__Requirement__. In the entries below, find the line with "Student: What is" and print exactly every line from there up to and including the line with "Tutor: Computed affinity", with no other lines.

__Supplied entries__.
+-------+

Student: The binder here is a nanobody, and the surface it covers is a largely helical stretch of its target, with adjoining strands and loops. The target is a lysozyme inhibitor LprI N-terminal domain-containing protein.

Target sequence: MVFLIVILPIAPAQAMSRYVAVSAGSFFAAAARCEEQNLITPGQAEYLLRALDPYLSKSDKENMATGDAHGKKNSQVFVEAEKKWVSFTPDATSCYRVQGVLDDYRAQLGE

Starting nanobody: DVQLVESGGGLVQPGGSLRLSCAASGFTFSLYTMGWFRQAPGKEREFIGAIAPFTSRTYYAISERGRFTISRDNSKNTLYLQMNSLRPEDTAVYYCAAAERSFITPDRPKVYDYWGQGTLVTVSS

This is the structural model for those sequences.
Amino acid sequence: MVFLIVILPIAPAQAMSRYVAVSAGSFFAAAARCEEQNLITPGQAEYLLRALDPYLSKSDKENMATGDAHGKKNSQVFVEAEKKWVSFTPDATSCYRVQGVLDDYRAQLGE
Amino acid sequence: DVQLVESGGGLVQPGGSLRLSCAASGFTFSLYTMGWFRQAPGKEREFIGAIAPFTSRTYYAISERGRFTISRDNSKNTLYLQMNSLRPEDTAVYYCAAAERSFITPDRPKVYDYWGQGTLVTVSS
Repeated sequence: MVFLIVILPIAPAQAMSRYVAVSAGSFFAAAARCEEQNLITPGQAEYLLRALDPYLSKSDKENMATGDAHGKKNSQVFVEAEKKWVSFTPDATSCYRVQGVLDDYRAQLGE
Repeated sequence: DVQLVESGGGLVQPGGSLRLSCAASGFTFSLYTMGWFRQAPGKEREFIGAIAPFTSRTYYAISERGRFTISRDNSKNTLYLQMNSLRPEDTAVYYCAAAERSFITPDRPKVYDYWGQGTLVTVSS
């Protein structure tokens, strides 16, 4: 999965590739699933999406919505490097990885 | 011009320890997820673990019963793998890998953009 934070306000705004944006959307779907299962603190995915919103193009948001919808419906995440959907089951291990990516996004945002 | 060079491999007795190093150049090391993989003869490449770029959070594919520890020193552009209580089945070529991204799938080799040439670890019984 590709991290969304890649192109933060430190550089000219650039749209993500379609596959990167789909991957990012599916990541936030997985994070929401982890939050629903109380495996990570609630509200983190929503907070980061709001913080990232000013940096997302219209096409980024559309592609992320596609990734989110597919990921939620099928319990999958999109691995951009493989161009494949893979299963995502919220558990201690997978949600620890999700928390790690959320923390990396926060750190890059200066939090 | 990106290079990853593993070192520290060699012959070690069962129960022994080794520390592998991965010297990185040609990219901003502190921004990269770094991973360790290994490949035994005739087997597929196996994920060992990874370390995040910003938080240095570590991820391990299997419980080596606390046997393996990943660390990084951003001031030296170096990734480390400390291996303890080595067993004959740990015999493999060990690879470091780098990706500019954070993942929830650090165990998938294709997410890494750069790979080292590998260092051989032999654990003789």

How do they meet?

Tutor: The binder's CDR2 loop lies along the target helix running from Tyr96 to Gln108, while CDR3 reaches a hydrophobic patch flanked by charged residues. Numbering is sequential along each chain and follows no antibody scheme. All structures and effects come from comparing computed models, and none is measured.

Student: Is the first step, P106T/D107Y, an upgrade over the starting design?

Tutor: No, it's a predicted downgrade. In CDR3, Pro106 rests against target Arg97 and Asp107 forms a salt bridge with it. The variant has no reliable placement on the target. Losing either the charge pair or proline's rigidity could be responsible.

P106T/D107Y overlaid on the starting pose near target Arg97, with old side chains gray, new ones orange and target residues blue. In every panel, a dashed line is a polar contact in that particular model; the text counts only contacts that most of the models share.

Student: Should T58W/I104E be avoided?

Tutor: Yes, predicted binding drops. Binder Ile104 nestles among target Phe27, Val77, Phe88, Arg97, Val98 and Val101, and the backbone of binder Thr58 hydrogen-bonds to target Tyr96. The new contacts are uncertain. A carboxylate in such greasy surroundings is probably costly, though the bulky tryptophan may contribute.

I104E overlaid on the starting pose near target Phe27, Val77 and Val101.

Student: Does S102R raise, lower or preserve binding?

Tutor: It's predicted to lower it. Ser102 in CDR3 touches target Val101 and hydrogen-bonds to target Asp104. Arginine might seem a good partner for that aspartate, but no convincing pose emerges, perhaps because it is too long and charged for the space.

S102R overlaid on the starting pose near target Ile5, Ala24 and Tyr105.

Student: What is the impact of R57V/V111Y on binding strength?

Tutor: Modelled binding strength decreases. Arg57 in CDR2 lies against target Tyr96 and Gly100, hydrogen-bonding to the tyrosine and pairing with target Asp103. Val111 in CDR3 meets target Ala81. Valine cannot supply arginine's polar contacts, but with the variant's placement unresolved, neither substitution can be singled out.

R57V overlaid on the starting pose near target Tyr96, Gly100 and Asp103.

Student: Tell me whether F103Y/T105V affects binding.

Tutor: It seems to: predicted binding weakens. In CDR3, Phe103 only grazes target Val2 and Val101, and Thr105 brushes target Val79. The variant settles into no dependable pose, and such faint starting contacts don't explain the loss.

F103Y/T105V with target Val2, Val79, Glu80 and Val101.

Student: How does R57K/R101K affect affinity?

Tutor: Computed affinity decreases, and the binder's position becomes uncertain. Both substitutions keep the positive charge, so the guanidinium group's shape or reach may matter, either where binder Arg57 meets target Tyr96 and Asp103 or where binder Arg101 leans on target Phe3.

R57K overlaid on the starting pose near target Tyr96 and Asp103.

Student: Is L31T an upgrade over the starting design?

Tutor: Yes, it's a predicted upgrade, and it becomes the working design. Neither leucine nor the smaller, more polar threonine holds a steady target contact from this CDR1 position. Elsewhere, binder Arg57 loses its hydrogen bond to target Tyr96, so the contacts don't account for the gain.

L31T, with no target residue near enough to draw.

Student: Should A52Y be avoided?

+-------+

__Answer box__.
Student: What is the impact of R57V/V111Y on binding strength?

Tutor: Modelled binding strength decreases. Arg57 in CDR2 lies against target Tyr96 and Gly100, hydrogen-bonding to the tyrosine and pairing with target Asp103. Val111 in CDR3 meets target Ala81. Valine cannot supply arginine's polar contacts, but with the variant's placement unresolved, neither substitution can be singled out.

R57V overlaid on the starting pose near target Tyr96, Gly100 and Asp103.

Student: Tell me whether F103Y/T105V affects binding.

Tutor: It seems to: predicted binding weakens. In CDR3, Phe103 only grazes target Val2 and Val101, and Thr105 brushes target Val79. The variant settles into no dependable pose, and such faint starting contacts don't explain the loss.

F103Y/T105V with target Val2, Val79, Glu80 and Val101.

Student: How does R57K/R101K affect affinity?

Tutor: Computed affinity decreases, and the binder's position becomes uncertain. Both substitutions keep the positive charge, so the guanidinium group's shape or reach may matter, either where binder Arg57 meets target Tyr96 and Asp103 or where binder Arg101 leans on target Phe3.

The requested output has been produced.